_WHAT TO PRODUCE:_
With the pictures removed, the data below must be transcribed in full and exactly.
--*--
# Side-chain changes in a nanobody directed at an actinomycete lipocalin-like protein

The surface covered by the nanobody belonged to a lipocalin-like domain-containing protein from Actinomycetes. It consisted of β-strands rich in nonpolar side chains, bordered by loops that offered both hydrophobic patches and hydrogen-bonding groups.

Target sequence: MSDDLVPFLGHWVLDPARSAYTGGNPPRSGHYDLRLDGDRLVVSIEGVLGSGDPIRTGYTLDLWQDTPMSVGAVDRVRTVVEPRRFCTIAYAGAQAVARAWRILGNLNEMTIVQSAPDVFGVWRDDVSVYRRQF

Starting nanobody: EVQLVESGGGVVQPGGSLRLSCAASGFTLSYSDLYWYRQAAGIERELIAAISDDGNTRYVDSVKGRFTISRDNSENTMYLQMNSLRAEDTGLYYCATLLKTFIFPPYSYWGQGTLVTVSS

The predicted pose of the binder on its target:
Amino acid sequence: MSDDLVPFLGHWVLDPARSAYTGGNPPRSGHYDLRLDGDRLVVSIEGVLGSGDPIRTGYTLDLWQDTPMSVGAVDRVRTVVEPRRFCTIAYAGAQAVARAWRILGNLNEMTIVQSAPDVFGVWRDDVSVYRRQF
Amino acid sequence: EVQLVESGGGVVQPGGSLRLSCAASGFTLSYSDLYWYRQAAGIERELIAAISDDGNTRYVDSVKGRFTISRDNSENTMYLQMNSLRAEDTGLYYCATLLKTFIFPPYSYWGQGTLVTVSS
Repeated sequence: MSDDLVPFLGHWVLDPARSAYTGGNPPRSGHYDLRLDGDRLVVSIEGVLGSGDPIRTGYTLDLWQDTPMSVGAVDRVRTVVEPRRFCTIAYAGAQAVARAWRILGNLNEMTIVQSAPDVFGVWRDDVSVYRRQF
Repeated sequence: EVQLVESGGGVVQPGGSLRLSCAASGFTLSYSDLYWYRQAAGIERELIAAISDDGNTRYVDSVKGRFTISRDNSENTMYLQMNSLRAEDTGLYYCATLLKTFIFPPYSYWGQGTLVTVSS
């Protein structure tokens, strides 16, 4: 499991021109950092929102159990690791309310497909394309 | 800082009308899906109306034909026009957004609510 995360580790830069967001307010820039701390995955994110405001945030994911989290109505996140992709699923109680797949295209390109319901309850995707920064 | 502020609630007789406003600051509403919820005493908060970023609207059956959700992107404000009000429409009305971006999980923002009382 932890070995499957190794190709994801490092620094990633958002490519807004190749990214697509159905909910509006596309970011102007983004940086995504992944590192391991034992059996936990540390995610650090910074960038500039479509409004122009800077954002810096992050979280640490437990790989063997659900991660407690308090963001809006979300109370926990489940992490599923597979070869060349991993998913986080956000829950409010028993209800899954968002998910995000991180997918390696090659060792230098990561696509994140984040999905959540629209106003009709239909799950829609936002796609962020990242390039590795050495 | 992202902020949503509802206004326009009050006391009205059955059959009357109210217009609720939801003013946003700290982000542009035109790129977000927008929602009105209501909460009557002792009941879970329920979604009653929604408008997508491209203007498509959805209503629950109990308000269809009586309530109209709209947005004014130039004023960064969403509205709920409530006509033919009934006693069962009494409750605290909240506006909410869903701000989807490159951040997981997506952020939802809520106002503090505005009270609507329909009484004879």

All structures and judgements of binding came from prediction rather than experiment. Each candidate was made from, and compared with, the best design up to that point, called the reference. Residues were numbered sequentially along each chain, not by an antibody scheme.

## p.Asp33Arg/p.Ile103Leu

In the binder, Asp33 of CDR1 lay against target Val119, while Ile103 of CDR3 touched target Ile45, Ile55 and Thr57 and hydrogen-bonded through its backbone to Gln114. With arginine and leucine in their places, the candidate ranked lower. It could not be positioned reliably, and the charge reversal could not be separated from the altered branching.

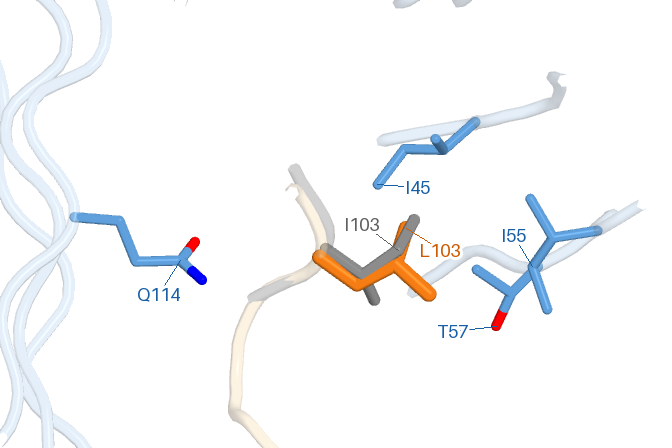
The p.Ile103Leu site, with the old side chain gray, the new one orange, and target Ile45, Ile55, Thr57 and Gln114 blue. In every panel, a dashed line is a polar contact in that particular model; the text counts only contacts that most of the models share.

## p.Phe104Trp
--*--
_RESULT OF THIS EXERCISE:_
# Side-chain changes in a nanobody directed at an actinomycete lipocalin-like protein

The surface covered by the nanobody belonged to a lipocalin-like domain-containing protein from Actinomycetes. It consisted of β-strands rich in nonpolar side chains, bordered by loops that offered both hydrophobic patches and hydrogen-bonding groups.

Target sequence: MSDDLVPFLGHWVLDPARSAYTGGNPPRSGHYDLRLDGDRLVVSIEGVLGSGDPIRTGYTLDLWQDTPMSVGAVDRVRTVVEPRRFCTIAYAGAQAVARAWRILGNLNEMTIVQSAPDVFGVWRDDVSVYRRQF

Starting nanobody: EVQLVESGGGVVQPGGSLRLSCAASGFTLSYSDLYWYRQAAGIERELIAAISDDGNTRYVDSVKGRFTISRDNSENTMYLQMNSLRAEDTGLYYCATLLKTFIFPPYSYWGQGTLVTVSS

The predicted pose of the binder on its target:
Amino acid sequence: MSDDLVPFLGHWVLDPARSAYTGGNPPRSGHYDLRLDGDRLVVSIEGVLGSGDPIRTGYTLDLWQDTPMSVGAVDRVRTVVEPRRFCTIAYAGAQAVARAWRILGNLNEMTIVQSAPDVFGVWRDDVSVYRRQF
Amino acid sequence: EVQLVESGGGVVQPGGSLRLSCAASGFTLSYSDLYWYRQAAGIERELIAAISDDGNTRYVDSVKGRFTISRDNSENTMYLQMNSLRAEDTGLYYCATLLKTFIFPPYSYWGQGTLVTVSS
Repeated sequence: MSDDLVPFLGHWVLDPARSAYTGGNPPRSGHYDLRLDGDRLVVSIEGVLGSGDPIRTGYTLDLWQDTPMSVGAVDRVRTVVEPRRFCTIAYAGAQAVARAWRILGNLNEMTIVQSAPDVFGVWRDDVSVYRRQF
Repeated sequence: EVQLVESGGGVVQPGGSLRLSCAASGFTLSYSDLYWYRQAAGIERELIAAISDDGNTRYVDSVKGRFTISRDNSENTMYLQMNSLRAEDTGLYYCATLLKTFIFPPYSYWGQGTLVTVSS
């Protein structure tokens, strides 16, 4: 499991021109950092929102159990690791309310497909394309 | 800082009308899906109306034909026009957004609510 995360580790830069967001307010820039701390995955994110405001945030994911989290109505996140992709699923109680797949295209390109319901309850995707920064 | 502020609630007789406003600051509403919820005493908060970023609207059956959700992107404000009000429409009305971006999980923002009382 932890070995499957190794190709994801490092620094990633958002490519807004190749990214697509159905909910509006596309970011102007983004940086995504992944590192391991034992059996936990540390995610650090910074960038500039479509409004122009800077954002810096992050979280640490437990790989063997659900991660407690308090963001809006979300109370926990489940992490599923597979070869060349991993998913986080956000829950409010028993209800899954968002998910995000991180997918390696090659060792230098990561696509994140984040999905959540629209106003009709239909799950829609936002796609962020990242390039590795050495 | 992202902020949503509802206004326009009050006391009205059955059959009357109210217009609720939801003013946003700290982000542009035109790129977000927008929602009105209501909460009557002792009941879970329920979604009653929604408008997508491209203007498509959805209503629950109990308000269809009586309530109209709209947005004014130039004023960064969403509205709920409530006509033919009934006693069962009494409750605290909240506006909410869903701000989807490159951040997981997506952020939802809520106002503090505005009270609507329909009484004879």

All structures and judgements of binding came from prediction rather than experiment. Each candidate was made from, and compared with, the best design up to that point, called the reference. Residues were numbered sequentially along each chain, not by an antibody scheme.

## p.Asp33Arg/p.Ile103Leu

In the binder, Asp33 of CDR1 lay against target Val119, while Ile103 of CDR3 touched target Ile45, Ile55 and Thr57 and hydrogen-bonded through its backbone to Gln114. With arginine and leucine in their places, the candidate ranked lower. It could not be positioned reliably, and the charge reversal could not be separated from the altered branching.

The p.Ile103Leu site, with the old side chain gray, the new one orange, and target Ile45, Ile55, Thr57 and Gln114 blue. In every panel, a dashed line is a polar contact in that particular model; the text counts only contacts that most of the models share.

## p.Phe104Trp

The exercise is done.